Authority, empire, and the devolution of liberalism

In the recent centennial commemoration of the end of the first “world war” (ie, the beginning of the second) French President Emmanuel Macron said: “In saying ‘Our interests first, whatever happens to the others,’ you erase the most precious thing a nation can have, that which makes it live, that which causes it to be great and that which is most important: its moral values.”

How can you have moral values if you have you have no self-interest? It is obviously a question of balance (which Macron denies), but it is also obvious that one’s own interests (and what happens to those closest to you, expanding outward to community and eventually to nation and only then to include the world community) must be attended to first.

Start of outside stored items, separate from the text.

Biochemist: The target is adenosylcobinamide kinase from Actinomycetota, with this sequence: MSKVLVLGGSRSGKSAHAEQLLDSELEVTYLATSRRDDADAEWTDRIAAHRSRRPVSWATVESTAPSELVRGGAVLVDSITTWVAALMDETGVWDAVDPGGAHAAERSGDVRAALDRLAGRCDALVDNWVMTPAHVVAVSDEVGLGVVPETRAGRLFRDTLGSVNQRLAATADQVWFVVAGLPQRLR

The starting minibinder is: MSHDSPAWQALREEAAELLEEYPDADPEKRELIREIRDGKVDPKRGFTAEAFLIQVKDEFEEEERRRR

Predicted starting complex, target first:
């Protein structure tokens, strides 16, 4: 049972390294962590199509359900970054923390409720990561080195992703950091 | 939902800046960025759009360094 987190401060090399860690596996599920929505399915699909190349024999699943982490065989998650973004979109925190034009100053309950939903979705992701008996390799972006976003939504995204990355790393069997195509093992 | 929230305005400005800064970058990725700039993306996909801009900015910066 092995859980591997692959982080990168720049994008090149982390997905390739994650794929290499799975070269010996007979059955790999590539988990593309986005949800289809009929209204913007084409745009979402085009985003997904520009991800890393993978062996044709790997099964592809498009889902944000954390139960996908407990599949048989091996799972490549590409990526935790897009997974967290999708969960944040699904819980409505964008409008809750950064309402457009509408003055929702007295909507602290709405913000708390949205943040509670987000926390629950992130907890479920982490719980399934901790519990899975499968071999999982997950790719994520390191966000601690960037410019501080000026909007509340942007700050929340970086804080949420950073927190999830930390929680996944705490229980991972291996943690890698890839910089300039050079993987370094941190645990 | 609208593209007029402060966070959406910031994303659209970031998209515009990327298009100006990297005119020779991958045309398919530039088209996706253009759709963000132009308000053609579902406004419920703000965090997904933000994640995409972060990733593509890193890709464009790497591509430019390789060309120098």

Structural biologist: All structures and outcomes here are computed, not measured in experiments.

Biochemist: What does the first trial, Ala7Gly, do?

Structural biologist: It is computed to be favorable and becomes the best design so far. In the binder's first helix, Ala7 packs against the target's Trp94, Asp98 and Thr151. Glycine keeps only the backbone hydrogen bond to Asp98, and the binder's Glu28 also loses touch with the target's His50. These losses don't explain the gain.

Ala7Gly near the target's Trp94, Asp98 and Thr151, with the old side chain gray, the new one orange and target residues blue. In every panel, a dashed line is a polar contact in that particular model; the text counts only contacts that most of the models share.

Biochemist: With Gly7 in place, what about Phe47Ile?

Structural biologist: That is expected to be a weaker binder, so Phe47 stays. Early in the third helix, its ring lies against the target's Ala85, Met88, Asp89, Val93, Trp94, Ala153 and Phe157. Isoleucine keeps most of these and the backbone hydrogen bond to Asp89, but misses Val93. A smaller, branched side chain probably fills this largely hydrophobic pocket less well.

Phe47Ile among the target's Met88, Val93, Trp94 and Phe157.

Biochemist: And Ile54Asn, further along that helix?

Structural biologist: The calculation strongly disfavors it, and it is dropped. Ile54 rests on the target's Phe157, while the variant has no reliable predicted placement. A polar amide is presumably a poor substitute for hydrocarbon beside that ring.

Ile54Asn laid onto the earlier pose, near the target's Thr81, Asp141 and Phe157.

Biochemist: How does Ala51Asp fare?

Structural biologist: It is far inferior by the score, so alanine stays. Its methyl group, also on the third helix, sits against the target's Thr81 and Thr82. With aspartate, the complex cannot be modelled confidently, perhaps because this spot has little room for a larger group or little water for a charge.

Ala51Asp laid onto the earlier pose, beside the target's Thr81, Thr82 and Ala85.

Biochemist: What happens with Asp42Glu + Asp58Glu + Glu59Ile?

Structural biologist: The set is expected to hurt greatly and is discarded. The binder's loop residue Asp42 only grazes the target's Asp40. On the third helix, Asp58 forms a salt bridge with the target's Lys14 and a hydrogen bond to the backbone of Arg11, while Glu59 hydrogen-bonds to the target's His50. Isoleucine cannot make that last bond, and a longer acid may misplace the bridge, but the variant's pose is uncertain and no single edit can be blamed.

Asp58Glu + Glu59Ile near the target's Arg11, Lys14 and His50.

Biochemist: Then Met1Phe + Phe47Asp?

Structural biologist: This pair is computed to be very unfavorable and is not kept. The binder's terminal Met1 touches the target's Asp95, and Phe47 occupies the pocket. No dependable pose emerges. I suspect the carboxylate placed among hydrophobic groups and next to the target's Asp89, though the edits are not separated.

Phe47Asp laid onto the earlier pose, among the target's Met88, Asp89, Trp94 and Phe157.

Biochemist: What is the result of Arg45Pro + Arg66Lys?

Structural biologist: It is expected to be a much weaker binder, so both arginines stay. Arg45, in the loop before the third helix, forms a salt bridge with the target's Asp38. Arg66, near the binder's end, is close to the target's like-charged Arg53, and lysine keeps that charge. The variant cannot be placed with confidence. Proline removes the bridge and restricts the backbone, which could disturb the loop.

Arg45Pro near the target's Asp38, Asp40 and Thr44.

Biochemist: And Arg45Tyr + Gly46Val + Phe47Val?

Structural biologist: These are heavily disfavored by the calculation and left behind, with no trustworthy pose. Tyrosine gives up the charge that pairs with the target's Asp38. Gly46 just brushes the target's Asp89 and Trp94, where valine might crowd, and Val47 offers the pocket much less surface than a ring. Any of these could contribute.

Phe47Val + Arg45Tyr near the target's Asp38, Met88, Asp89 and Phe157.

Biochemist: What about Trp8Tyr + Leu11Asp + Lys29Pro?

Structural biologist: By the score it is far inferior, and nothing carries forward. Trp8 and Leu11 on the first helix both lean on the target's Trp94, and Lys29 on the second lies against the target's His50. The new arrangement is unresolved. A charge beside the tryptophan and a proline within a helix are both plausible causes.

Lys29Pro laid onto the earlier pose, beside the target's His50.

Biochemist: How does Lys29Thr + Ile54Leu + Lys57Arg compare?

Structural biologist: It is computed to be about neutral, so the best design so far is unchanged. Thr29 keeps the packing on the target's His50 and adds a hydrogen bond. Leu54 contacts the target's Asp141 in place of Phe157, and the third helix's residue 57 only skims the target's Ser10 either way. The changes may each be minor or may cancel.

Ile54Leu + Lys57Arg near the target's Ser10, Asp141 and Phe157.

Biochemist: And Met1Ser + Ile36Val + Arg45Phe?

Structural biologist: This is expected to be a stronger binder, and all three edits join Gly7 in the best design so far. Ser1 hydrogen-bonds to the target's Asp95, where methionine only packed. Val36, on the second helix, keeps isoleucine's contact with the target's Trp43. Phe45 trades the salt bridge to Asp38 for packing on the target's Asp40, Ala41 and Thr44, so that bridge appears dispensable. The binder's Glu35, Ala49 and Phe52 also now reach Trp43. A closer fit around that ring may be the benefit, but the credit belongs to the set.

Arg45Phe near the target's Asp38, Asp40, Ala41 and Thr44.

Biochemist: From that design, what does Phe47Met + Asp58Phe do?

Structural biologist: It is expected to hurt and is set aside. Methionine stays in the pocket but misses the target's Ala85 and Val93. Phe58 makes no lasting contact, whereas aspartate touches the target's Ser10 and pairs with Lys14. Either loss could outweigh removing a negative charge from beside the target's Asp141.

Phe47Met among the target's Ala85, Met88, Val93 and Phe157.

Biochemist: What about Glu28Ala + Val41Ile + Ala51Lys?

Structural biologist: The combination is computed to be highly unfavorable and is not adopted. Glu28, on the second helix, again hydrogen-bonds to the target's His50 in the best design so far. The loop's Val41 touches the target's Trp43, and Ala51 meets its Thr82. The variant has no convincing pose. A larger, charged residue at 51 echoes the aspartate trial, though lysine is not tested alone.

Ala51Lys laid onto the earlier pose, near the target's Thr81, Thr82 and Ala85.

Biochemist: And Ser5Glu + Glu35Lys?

Only an authoritarian would define moral value as the opposite.

Similarly, Justin Trudeau said, “Attacks on the media are not just about getting your preferred political candidate elected, for example, they are about increasing the level of cynicism that citizens have toward all authorities, towards all of the institutions that are there to protect us as citizens.”

Memo to the Canadian Prime Minister: Authorities earn respect, and when they are no longer respected, it would be the very definition of authoritarianism to demand that they be and to condemn the critical engagement of citizens as “cynical”. Democracy, not, unquestioning submission, is how we protect ourselves as citizens.

Trudeau also said: “When people feel their institutions can’t protect them, they look for easy answers in populism, in nationalism, in closing borders, in shutting down trade, in xenophobia.”

The joke is that all that so-called populists and nationalists in the US and around the world want is to control their countries’ borders with the rigor that Trudeau’s Canada controls theirs.

And who is shutting down trade?! Control of trade or renogiating aged treaties is not shutting it down, any more than controlling immigration is shutting it down or xenophobic.

Back to Macron, who also said about the victors in 1918: “They imagined the first international corporation, the dismantling of empires, and redefined borders, and dreamed at the time of a union, a political union of Europe.” In other words, a single empire to replace the three that had just been at war.